The sentence came out just perfect; he’d studied it well. His satisfaction, however, was short
-lived.
“To tread the same paths, feel the landscape’s throb, before commencing your intellectual task—is that your intention?”
It had been many years since Daniel had felt that sensation: an excessive heat in his face and the realization that he was blushing.
“I’m afraid I don’t understand, sir.”
“What is it you don’t understand?”
“Some of those words, Professor, I don’t know their meanings.”
“You’ll learn them in due time, young man. Let us continue. And now tell me, do you have a particular author in mind?”

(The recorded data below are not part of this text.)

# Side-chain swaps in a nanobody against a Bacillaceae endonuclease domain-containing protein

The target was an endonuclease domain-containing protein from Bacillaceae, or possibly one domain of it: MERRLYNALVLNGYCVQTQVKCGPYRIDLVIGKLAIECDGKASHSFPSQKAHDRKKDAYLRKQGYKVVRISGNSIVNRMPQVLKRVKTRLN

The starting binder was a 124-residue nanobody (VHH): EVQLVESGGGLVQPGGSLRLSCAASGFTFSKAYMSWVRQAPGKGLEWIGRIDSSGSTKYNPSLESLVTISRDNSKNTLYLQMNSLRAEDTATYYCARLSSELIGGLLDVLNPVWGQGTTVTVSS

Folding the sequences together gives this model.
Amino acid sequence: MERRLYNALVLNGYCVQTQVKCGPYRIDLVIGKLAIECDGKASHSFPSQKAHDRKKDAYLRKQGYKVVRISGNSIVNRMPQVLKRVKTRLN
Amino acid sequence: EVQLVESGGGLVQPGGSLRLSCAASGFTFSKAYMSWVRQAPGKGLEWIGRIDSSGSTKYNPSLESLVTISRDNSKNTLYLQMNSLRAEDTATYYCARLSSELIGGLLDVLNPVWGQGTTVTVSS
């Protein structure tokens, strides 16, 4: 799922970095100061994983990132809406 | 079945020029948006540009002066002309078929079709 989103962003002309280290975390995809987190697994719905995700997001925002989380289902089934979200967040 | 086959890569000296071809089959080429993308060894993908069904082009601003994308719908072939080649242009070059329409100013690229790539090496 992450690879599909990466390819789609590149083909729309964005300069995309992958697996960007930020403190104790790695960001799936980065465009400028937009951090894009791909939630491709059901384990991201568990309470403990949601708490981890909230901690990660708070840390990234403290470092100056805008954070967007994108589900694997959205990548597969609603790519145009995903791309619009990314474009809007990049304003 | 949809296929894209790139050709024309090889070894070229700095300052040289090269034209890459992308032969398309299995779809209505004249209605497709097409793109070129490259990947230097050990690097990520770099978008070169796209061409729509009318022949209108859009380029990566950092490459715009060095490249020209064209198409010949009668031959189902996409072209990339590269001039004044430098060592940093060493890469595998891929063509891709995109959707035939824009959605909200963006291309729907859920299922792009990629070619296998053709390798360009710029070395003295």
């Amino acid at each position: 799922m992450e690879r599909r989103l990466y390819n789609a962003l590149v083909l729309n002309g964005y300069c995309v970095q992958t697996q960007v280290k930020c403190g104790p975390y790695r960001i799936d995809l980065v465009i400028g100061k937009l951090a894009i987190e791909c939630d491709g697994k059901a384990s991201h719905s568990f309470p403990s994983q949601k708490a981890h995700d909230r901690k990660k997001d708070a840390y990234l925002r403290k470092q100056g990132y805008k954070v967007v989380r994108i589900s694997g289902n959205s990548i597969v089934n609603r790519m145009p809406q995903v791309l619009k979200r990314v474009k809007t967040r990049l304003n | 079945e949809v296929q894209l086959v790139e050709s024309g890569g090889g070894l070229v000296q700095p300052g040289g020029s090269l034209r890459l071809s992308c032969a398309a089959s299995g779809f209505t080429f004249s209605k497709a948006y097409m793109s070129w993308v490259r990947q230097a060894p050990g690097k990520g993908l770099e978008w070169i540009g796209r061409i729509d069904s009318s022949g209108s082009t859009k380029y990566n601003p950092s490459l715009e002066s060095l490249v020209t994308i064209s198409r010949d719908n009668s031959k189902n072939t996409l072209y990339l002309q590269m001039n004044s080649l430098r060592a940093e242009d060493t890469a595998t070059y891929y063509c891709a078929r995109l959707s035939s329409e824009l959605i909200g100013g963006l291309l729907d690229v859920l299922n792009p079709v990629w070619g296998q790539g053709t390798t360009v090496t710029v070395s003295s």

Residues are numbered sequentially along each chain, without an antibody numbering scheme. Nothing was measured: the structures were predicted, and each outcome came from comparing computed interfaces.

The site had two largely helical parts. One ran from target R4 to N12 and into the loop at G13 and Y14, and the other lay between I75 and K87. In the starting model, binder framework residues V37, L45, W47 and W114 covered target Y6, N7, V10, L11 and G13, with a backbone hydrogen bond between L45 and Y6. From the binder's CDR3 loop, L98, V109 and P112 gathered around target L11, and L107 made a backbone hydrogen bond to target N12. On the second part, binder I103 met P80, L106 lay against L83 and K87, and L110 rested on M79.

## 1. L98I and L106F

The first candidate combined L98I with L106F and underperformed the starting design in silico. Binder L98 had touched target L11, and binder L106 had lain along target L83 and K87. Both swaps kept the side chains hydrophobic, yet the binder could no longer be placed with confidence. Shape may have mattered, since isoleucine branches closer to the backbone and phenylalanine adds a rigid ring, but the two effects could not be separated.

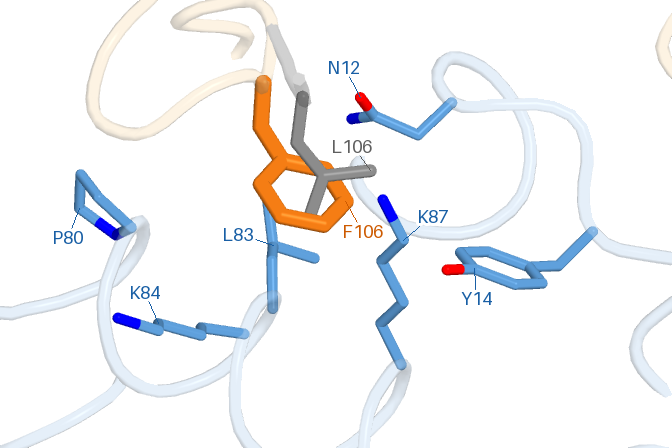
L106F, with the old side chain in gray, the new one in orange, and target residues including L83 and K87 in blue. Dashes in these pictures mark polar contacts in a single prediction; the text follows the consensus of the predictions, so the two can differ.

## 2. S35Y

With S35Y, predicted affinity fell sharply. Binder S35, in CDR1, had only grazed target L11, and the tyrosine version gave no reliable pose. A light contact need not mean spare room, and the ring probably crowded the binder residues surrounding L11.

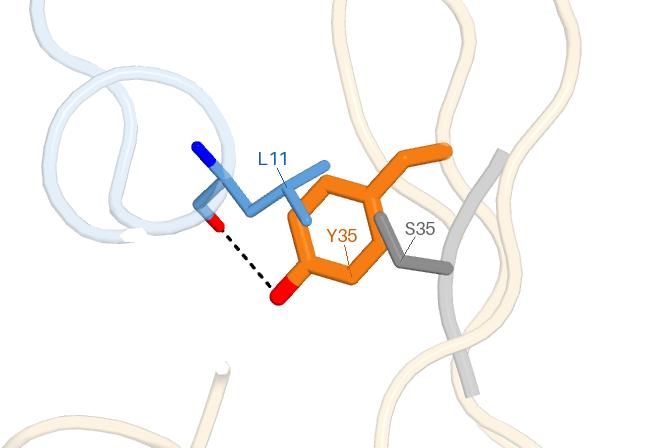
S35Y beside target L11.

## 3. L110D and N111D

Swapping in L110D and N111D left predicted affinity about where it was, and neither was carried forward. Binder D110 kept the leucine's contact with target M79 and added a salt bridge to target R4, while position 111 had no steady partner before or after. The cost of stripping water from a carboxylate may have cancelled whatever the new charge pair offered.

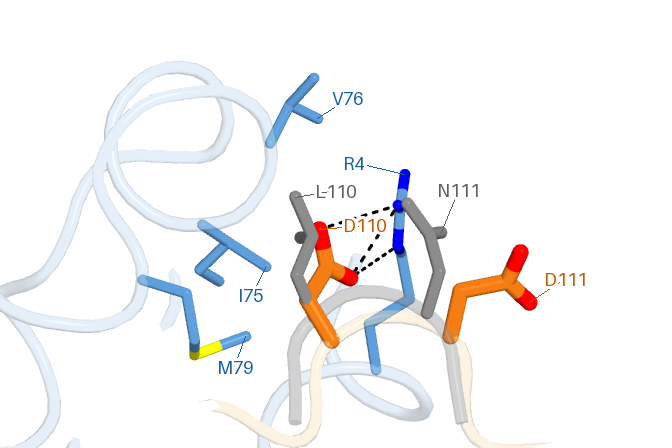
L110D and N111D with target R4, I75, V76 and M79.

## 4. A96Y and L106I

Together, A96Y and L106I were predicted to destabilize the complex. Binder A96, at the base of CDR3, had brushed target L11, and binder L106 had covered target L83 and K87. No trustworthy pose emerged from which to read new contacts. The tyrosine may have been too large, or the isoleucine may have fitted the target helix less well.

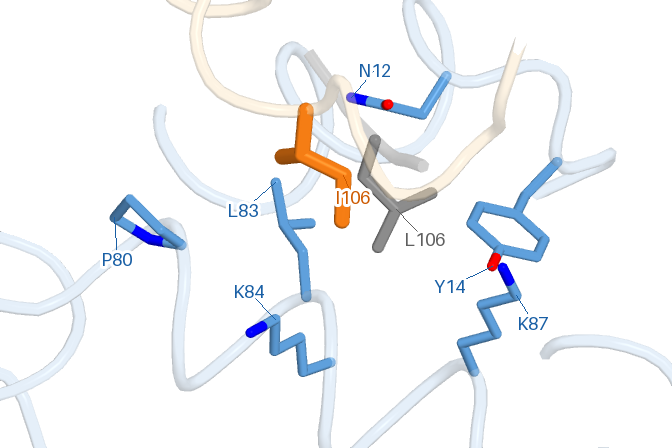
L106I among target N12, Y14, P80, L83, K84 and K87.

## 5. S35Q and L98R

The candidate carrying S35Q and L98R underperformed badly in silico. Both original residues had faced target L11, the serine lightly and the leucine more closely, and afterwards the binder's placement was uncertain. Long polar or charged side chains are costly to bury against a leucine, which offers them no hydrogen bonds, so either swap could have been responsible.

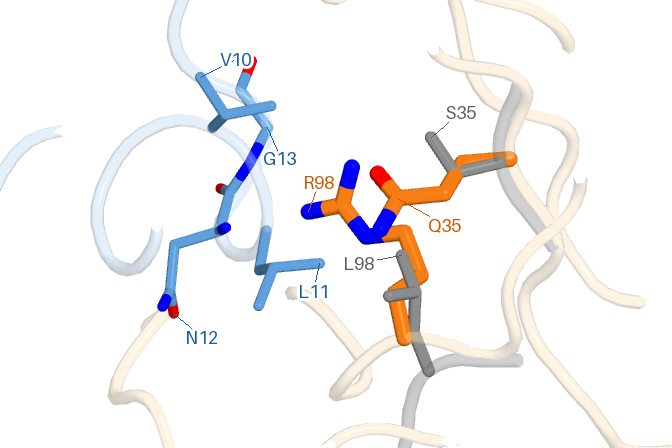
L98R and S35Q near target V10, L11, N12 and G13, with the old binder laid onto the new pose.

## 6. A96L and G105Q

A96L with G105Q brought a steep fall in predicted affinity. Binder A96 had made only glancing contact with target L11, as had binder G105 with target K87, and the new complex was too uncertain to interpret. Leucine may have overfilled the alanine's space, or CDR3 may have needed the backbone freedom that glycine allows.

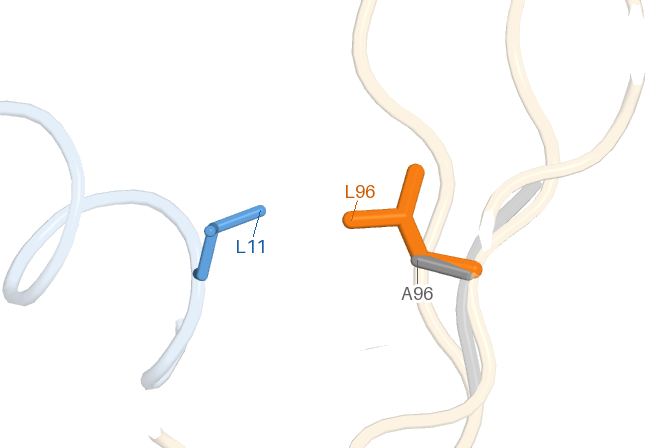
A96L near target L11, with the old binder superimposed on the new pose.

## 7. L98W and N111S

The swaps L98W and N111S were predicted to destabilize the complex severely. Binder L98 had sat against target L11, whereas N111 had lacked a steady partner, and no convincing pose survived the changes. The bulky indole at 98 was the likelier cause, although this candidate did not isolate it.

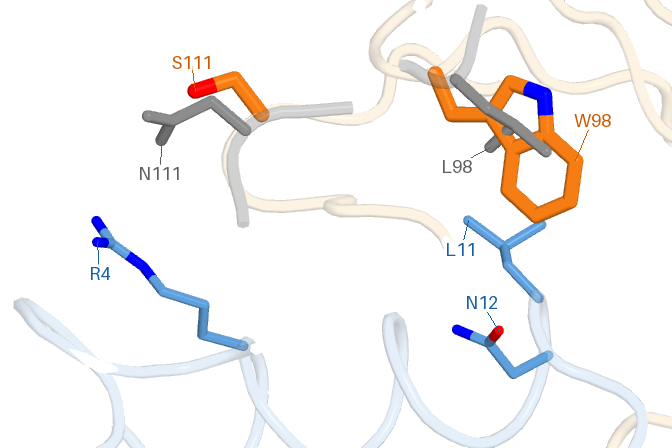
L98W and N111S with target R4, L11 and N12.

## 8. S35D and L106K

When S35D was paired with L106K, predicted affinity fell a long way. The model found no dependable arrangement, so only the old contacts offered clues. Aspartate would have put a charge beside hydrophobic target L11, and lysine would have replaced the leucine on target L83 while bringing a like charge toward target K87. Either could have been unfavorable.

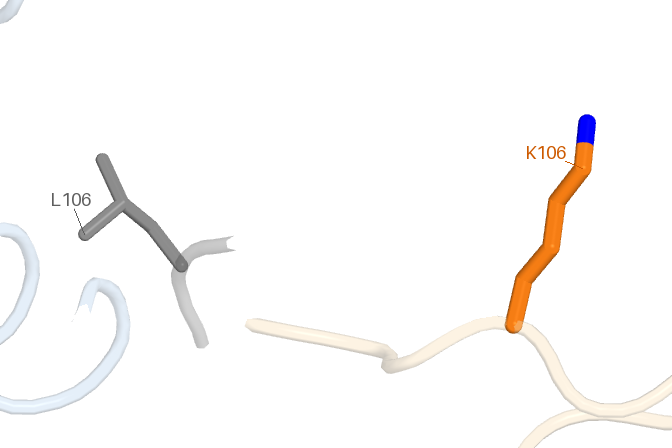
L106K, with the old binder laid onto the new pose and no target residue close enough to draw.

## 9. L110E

Before requesting Cabeza de Vaca as Daniel’s advisor, Fontana had considered various options and thought of a handful of classmates who were now part of his old university’s faculty. Through contacts with colleagues at other American universities, he’d obtained information on their careers and status, on their relations with the political regime and their level of involvement with the authorities. He didn’t want his student to face problems in a Spain loaded with controls and rules: he was looking for someone who would officially accept Daniel within the institution, sign the necessary documents, and let him work at his own pace. Someone to whom that dislocated foreigner would barely matter. A mere bureaucratic link, a simple official procedure. Nothing else. Fontana himself would take care of the academic guidelines that would give shape to Daniel’s future dissertation upon his return to the States.
He finally decided on Domingo Cabeza de Vaca despite the fact that his colleague’s field of specialty was far from contemporary narrative and, even more so, from those writers exiled by the civil war. Knowing full well that he belonged to the winners’ camp and that in his world there was not even a remote shadow of a link with those who for three atrocious years were on the other side, Fontana nonetheless intuited that Cabeza de Vaca could be trusted. However, he preferred not to be too explicit just in case, hoping that his colleague, who was absorbed in a seven-century-old universe of manuscripts, would accept a bureaucratically appropriate operation but remain altogether aloof. Nevertheless, for Cabeza de Vaca, that wasn’t enough apparently; it wouldn’t do. He needed to know more.